Sebagai manusia, dalam batas-batas tertentu, kita adalah khalifah. Seperti yang difirmankan oleh Allah Ta'ala,

...إِنِّي جَاعِلٌ فِي الْأَرْضِ خَلِيفَةً...

innii jaa'ilun(g) fil ardhi kholiifah

Yaitu maksudnya adalah sesungguhnya Aku (yakni Allah Ta'ala) adalah akan mengutus (manusia) menjadi khalifah atau pemimpin di muka bumi ini.

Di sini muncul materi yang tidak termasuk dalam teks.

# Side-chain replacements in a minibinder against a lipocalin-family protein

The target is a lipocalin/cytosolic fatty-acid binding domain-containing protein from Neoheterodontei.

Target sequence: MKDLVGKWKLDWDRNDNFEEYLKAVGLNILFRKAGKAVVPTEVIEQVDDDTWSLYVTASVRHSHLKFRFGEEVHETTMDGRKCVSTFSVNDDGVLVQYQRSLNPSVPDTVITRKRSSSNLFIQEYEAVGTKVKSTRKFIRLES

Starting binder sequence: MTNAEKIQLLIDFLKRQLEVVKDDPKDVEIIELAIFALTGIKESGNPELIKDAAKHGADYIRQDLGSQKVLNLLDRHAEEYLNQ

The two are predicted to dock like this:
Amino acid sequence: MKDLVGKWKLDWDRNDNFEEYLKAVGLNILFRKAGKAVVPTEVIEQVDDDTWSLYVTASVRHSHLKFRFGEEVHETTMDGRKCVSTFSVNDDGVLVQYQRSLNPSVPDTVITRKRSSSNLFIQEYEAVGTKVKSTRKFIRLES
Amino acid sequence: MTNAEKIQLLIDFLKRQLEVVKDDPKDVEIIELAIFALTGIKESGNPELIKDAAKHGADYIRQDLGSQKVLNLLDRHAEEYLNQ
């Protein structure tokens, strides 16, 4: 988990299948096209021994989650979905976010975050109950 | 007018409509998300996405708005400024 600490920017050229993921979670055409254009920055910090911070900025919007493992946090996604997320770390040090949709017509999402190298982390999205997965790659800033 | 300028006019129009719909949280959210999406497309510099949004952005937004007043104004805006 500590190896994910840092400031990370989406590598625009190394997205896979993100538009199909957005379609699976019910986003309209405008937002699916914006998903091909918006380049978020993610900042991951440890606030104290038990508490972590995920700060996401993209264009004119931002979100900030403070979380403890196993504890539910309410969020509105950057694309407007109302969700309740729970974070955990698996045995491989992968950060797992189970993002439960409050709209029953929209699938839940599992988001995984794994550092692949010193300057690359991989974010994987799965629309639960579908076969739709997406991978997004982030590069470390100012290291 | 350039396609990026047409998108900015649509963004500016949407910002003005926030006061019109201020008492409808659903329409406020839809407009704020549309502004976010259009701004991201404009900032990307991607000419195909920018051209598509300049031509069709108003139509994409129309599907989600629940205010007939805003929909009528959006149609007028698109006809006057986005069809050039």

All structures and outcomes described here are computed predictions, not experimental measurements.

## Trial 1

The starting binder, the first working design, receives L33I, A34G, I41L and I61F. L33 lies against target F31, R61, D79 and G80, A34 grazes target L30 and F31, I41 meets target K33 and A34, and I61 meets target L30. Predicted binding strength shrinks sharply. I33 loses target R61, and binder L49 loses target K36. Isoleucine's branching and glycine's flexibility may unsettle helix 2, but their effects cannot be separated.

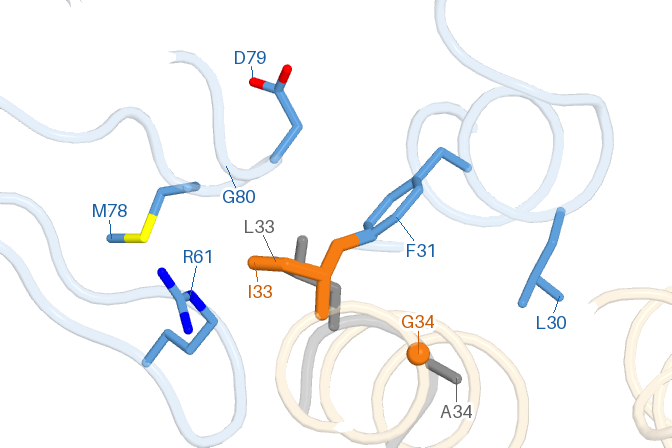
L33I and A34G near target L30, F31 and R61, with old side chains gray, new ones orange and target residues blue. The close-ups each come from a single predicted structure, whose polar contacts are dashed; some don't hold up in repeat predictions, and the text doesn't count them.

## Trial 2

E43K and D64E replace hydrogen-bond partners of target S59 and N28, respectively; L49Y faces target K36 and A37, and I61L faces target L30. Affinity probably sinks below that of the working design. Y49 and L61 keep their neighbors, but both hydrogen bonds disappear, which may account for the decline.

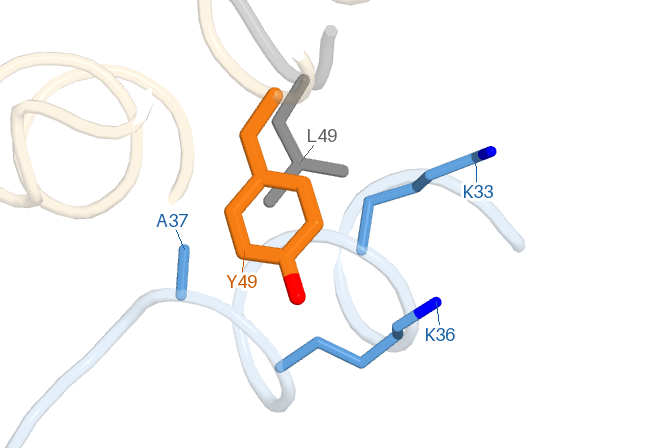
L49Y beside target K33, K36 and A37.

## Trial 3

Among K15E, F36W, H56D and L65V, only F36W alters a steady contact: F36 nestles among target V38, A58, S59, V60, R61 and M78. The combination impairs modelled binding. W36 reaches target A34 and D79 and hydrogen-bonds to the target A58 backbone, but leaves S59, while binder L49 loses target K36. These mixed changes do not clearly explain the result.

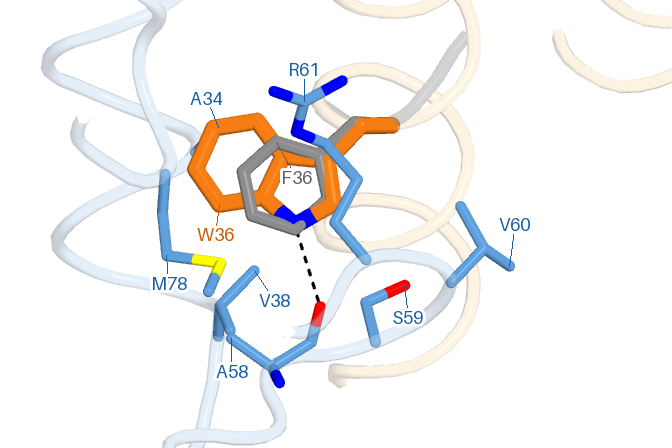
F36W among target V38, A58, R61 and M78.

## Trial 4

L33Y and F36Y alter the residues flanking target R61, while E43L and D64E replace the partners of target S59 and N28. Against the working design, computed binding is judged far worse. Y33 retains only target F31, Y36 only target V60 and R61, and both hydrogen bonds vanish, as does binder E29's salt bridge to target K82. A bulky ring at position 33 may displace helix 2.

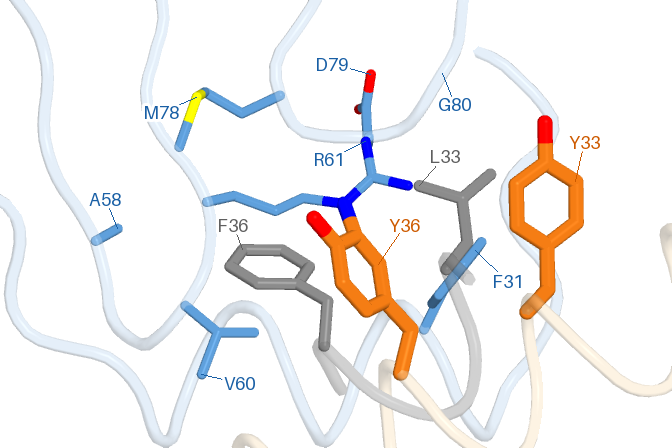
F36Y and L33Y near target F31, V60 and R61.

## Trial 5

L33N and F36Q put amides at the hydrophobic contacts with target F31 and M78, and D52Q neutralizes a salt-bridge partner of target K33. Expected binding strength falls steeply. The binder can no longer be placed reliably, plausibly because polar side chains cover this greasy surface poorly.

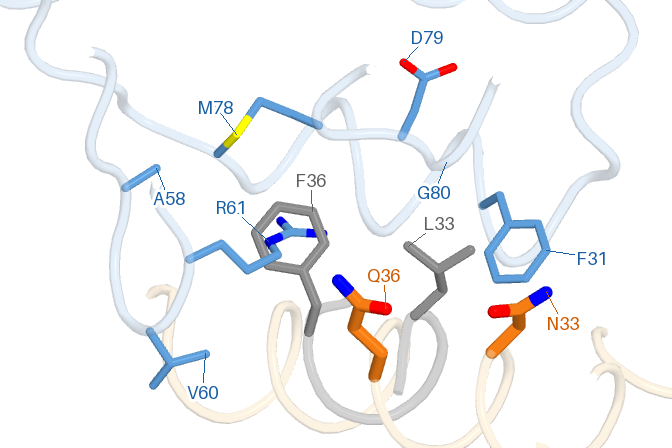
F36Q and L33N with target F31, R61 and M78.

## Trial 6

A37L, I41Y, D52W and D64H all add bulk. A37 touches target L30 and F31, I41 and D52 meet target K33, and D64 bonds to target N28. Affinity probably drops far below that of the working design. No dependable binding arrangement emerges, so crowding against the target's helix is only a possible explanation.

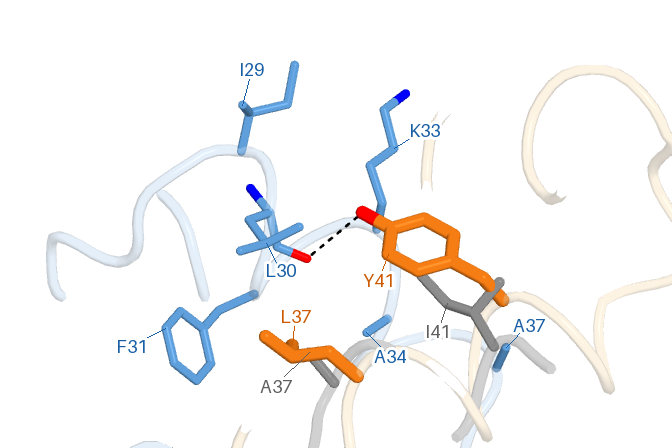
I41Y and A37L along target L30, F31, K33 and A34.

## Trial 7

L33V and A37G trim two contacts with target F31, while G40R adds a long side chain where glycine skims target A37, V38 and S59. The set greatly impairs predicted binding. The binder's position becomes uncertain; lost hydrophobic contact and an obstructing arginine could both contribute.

Jadi manusia dalam kadar tertentu adalah seorang khalifah atau pemimpinSatu organisasi terkecil dari kelompok manusia memerlukan imam atau pemimpin. Contohnya adalah keluarga. Seorang ayah adalah khalifah bagi keluarganya. Dengan adanya imam atau pemimpin keluarga maka kehidupan keluarga menjadi  terorganisir dengan baik. Jadi pemimpin merupakan satu fitrah bagi manusia.

Jika kita bisa amati bahwa umat Islam adalah sekelompok umat yang saat ini jumlahnya adalah terbanyak ke dua dunia. Jika umat ini tidak dipimpin oleh seorang khalifah, maka umat ini tidak akan bisa meraih kemajuan yang signifikan. Bahkan bisa jadi umat ini akan dipecah-belah oleh para musuh sehingga berperang satu sama-lain dan akhirnya bisa menjadi lemah. 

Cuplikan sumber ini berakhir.